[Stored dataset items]

##############################

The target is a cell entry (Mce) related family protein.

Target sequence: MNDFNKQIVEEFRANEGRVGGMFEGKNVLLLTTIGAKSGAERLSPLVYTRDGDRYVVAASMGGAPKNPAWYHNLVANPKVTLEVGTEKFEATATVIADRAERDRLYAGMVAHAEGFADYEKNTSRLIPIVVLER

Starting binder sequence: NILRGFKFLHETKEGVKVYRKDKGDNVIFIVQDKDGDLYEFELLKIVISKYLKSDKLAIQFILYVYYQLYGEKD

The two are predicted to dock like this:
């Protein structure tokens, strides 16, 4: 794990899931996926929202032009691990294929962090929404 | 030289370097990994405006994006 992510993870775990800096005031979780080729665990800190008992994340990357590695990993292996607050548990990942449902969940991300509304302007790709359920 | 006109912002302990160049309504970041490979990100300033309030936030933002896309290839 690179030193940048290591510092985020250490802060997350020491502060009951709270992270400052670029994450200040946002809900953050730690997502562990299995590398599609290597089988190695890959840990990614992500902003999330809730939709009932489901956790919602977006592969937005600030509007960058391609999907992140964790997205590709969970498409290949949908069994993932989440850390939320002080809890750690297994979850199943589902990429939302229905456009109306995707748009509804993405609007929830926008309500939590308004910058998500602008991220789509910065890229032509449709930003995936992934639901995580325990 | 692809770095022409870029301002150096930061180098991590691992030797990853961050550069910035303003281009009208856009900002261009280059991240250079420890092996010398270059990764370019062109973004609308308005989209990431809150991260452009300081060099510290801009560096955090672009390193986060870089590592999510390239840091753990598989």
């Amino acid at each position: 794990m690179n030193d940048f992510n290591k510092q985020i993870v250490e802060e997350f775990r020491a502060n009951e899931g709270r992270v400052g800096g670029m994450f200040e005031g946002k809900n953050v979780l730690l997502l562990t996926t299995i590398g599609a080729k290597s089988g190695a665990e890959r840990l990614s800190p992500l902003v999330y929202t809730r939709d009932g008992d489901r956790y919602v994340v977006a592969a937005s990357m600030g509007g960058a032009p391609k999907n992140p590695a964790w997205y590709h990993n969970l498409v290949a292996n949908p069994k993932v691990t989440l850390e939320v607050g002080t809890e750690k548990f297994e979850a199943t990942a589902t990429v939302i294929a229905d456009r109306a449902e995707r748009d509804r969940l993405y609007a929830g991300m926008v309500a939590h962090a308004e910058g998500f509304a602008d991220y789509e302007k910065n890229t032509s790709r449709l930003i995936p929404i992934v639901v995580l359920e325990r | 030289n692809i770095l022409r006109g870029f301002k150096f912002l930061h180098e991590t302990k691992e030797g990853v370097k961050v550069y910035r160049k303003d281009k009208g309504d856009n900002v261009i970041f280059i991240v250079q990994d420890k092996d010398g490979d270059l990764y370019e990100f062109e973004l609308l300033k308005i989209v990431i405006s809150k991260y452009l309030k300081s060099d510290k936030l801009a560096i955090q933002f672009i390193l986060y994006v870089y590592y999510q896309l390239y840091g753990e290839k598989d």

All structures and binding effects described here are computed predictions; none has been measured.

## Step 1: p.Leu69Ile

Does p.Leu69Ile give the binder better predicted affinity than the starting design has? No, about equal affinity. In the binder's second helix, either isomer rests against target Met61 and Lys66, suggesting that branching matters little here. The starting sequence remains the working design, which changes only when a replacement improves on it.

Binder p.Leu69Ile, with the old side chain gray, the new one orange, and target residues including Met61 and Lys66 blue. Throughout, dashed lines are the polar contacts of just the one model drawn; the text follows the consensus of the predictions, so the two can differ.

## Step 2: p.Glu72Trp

##############################

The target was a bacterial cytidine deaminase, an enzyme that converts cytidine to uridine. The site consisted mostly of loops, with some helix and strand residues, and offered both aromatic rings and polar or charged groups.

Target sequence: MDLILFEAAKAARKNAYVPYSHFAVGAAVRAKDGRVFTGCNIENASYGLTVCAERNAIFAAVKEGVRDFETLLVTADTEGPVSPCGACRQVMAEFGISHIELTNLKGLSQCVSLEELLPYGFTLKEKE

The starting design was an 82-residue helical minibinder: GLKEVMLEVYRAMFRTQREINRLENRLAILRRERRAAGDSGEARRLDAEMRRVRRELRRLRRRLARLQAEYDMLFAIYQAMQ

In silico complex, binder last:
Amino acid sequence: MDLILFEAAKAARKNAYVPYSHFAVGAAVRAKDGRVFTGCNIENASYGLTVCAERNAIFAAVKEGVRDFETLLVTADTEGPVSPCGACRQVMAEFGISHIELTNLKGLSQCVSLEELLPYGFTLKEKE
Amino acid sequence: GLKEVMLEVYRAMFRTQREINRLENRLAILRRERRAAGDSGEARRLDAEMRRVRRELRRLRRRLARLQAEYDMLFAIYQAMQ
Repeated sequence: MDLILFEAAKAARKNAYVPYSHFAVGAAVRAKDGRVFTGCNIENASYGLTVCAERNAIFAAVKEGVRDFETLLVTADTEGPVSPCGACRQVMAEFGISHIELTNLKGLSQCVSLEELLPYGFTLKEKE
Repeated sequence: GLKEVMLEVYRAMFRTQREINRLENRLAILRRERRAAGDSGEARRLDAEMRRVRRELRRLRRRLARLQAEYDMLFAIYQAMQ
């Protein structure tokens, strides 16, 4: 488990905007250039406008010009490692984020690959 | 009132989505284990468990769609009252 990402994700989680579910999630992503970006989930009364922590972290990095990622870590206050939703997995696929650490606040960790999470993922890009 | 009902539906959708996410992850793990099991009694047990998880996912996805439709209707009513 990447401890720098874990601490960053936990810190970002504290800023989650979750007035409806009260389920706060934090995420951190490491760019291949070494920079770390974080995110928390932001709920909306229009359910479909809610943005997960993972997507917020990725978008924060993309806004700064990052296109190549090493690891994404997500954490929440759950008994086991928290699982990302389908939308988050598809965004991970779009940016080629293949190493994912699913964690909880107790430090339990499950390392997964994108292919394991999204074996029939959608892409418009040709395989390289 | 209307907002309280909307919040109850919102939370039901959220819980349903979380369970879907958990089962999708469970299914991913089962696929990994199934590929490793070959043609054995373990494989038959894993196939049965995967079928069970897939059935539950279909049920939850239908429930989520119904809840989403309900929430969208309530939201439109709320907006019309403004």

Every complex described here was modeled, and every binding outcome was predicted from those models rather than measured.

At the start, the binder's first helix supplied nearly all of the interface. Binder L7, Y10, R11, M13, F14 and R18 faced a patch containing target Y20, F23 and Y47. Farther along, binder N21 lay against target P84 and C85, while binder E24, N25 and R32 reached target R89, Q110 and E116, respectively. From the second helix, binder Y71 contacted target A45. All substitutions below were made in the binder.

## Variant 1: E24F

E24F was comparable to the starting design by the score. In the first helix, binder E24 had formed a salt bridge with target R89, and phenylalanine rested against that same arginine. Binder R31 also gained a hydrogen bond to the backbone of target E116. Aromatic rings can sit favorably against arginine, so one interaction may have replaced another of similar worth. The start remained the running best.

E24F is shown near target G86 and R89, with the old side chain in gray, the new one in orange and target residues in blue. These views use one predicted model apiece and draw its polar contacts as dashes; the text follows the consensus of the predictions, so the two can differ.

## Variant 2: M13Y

##############################

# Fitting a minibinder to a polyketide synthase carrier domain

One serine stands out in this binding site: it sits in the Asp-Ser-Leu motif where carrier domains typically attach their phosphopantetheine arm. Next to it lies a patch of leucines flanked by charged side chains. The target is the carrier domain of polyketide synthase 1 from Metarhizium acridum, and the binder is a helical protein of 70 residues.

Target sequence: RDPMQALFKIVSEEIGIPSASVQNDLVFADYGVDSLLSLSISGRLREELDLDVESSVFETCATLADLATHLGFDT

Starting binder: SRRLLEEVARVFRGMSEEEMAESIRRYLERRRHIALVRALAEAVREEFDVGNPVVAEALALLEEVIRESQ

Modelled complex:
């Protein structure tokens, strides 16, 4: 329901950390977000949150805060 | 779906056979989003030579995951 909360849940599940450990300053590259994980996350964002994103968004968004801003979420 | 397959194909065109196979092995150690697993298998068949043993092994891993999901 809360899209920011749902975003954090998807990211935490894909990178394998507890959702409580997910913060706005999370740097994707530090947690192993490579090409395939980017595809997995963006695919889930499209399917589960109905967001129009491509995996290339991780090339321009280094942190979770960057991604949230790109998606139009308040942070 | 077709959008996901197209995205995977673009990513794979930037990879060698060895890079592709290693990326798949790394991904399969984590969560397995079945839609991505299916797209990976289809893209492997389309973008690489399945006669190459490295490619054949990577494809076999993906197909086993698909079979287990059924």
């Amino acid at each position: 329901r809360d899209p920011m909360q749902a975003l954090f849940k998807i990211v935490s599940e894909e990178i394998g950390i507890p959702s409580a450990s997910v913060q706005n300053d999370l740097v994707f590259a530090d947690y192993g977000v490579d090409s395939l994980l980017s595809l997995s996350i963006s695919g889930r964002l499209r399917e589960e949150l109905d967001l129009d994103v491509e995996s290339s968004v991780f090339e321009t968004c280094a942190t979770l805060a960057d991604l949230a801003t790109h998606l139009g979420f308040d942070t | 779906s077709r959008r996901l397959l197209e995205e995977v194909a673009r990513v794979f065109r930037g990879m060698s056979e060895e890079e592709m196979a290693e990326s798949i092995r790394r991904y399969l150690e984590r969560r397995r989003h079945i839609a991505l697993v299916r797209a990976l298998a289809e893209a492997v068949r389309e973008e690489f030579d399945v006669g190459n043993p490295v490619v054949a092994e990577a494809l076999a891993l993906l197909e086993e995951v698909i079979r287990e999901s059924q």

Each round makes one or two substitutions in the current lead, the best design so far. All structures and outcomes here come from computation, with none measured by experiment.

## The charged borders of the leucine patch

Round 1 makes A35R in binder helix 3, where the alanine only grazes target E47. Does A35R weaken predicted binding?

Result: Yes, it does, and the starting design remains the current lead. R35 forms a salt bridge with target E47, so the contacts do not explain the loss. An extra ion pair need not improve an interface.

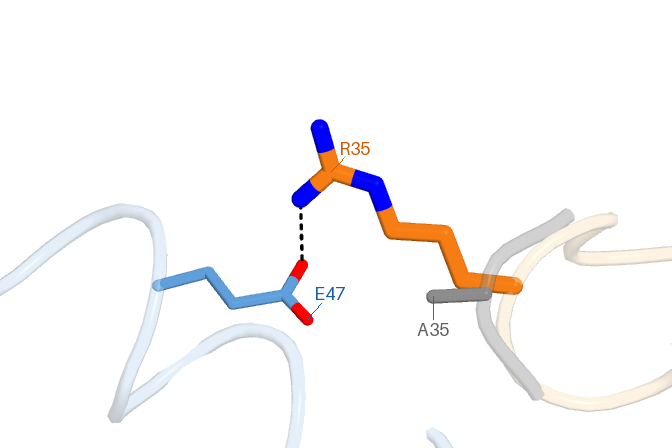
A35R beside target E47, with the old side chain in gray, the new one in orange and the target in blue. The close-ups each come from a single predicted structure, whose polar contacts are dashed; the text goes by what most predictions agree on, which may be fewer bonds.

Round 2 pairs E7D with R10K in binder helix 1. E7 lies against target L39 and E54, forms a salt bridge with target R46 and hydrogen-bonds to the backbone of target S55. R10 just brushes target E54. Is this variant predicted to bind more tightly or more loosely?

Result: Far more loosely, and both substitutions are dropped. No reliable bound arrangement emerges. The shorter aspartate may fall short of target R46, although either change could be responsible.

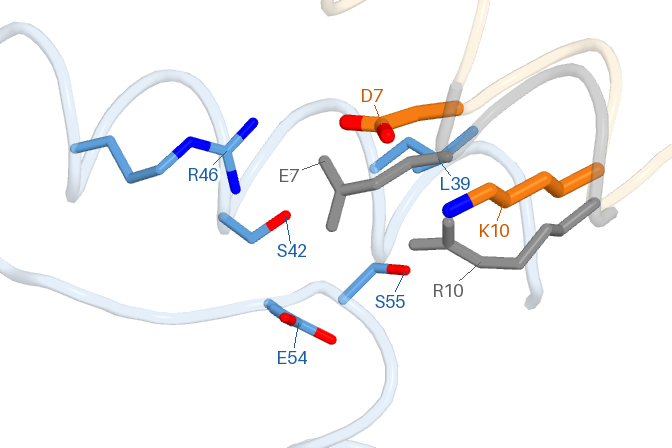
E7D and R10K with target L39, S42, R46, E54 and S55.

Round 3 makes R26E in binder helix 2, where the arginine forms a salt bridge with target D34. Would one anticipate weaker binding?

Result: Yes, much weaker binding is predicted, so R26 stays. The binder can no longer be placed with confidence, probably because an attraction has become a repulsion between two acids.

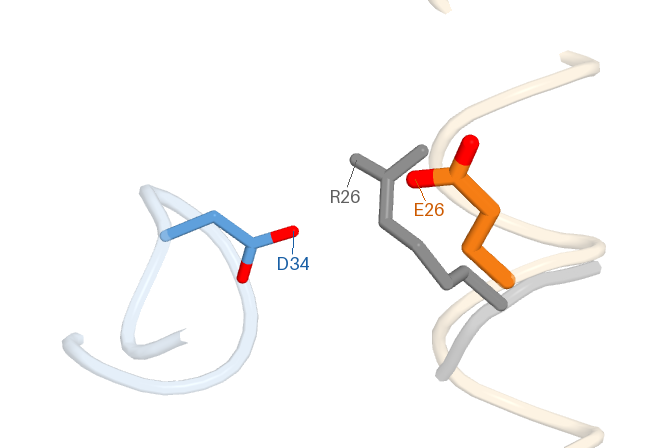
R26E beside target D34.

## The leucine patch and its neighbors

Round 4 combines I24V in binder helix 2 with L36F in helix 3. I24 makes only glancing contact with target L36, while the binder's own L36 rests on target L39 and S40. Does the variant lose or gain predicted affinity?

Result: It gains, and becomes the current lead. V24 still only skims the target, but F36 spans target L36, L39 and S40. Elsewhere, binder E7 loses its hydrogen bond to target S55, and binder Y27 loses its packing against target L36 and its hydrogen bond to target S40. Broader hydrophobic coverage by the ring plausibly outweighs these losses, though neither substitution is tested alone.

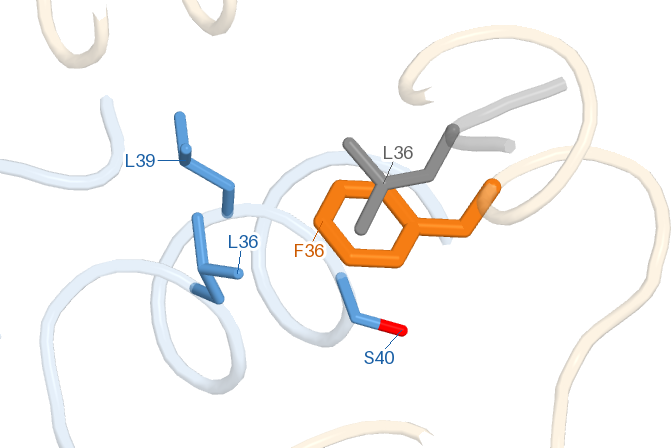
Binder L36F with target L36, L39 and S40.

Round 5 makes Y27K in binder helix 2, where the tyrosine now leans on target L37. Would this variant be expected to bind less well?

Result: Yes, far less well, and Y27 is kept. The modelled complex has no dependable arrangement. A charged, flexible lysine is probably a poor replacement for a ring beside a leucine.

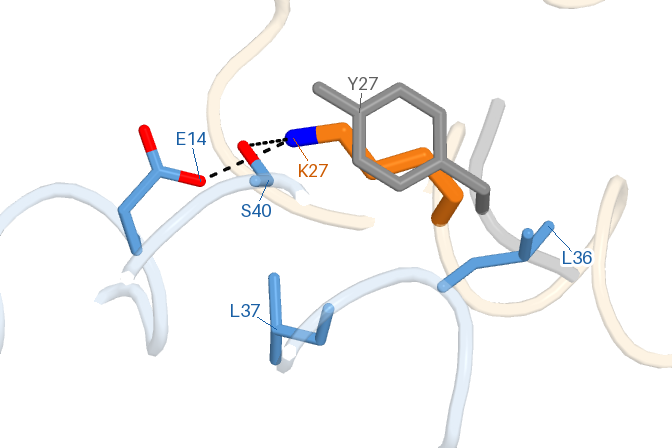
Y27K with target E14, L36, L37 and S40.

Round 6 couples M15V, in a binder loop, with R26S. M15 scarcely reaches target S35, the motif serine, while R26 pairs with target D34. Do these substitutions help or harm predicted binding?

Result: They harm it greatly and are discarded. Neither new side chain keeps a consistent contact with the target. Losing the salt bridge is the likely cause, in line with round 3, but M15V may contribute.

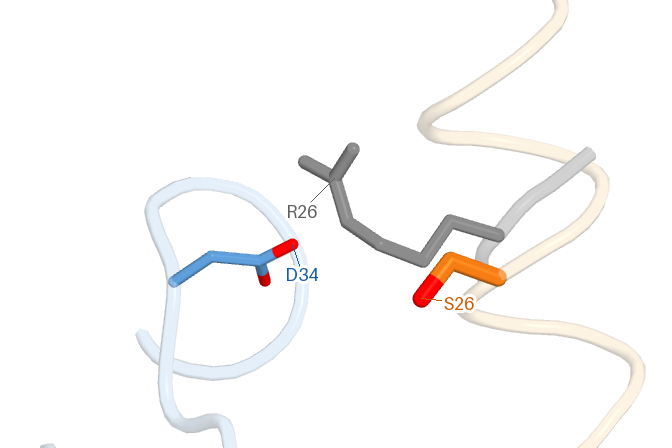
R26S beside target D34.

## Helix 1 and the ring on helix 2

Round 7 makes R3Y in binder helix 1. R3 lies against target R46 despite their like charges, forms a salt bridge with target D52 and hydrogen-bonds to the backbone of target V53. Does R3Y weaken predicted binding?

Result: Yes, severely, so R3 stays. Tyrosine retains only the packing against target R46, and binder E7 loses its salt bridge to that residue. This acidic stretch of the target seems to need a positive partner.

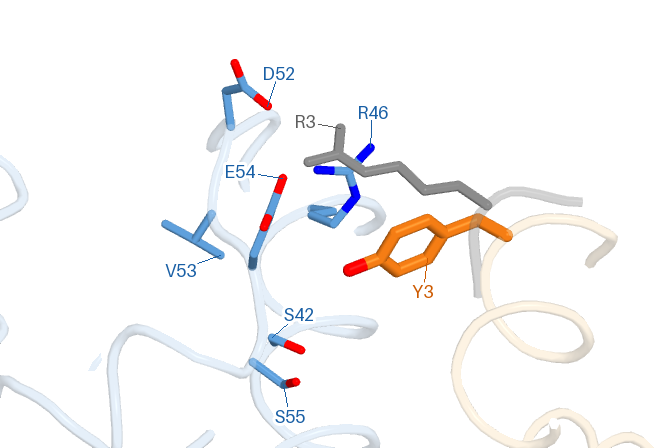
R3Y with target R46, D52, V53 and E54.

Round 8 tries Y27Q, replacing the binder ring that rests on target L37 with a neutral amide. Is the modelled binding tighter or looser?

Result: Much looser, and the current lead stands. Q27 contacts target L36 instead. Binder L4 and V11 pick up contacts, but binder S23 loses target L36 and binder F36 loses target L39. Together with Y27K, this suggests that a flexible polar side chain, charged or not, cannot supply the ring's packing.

##############################

### TASK:
Using the data above, which lines fall from the one with "Y27K with target E14, L36, L37 and S40." through the one with "Result: Much looser, and"? Repeat them exactly, ends included, minus any pictures.

### TASK RESULT:
Y27K with target E14, L36, L37 and S40.

Round 6 couples M15V, in a binder loop, with R26S. M15 scarcely reaches target S35, the motif serine, while R26 pairs with target D34. Do these substitutions help or harm predicted binding?

Result: They harm it greatly and are discarded. Neither new side chain keeps a consistent contact with the target. Losing the salt bridge is the likely cause, in line with round 3, but M15V may contribute.

R26S beside target D34.

## Helix 1 and the ring on helix 2

Round 7 makes R3Y in binder helix 1. R3 lies against target R46 despite their like charges, forms a salt bridge with target D52 and hydrogen-bonds to the backbone of target V53. Does R3Y weaken predicted binding?

Result: Yes, severely, so R3 stays. Tyrosine retains only the packing against target R46, and binder E7 loses its salt bridge to that residue. This acidic stretch of the target seems to need a positive partner.

R3Y with target R46, D52, V53 and E54.

Round 8 tries Y27Q, replacing the binder ring that rests on target L37 with a neutral amide. Is the modelled binding tighter or looser?

Result: Much looser, and the current lead stands. Q27 contacts target L36 instead. Binder L4 and V11 pick up contacts, but binder S23 loses target L36 and binder F36 loses target L39. Together with Y27K, this suggests that a flexible polar side chain, charged or not, cannot supply the ring's packing.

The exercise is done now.